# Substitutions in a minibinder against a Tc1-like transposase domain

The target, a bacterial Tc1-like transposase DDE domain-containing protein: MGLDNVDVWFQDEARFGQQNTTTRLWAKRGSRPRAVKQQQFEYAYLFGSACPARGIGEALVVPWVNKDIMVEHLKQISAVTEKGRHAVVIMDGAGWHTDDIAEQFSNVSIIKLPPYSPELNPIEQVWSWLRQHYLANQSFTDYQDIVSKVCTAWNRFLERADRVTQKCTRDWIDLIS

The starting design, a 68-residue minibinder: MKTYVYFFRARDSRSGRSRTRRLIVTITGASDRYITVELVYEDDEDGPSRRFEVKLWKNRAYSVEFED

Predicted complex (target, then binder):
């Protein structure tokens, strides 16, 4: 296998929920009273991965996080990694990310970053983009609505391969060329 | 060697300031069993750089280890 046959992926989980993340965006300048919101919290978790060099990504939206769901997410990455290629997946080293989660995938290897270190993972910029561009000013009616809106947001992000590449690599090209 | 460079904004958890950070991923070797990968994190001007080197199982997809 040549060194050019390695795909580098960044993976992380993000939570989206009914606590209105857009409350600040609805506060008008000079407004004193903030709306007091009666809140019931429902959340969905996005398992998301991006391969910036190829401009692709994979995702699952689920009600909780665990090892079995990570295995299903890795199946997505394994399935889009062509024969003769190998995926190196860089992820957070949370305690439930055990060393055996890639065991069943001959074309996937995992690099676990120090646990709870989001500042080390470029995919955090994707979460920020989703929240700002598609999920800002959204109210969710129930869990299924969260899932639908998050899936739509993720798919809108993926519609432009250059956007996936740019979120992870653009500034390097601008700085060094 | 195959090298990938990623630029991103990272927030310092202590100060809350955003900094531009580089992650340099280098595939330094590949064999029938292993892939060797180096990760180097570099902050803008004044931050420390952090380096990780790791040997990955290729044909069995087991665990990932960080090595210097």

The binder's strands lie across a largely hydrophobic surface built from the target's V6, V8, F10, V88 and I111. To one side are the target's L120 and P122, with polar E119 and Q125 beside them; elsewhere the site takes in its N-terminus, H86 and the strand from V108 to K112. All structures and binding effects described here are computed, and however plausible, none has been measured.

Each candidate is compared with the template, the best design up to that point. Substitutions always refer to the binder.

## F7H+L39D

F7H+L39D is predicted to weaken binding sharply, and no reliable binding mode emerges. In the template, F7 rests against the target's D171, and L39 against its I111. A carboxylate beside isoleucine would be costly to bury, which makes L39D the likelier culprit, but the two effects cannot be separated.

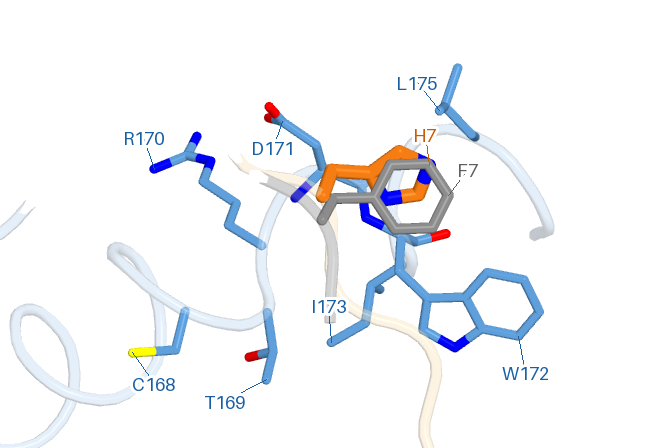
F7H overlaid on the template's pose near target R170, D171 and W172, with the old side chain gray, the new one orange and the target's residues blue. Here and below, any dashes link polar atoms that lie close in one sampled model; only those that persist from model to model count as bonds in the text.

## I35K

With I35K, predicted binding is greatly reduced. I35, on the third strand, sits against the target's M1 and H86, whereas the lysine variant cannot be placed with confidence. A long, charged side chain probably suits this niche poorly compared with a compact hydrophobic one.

##########

Every line above holding the string "Substitutions" should be listed.

# Substitutions in a minibinder against a Tc1-like transposase domain
Each candidate is compared with the template, the best design up to that point. Substitutions always refer to the binder.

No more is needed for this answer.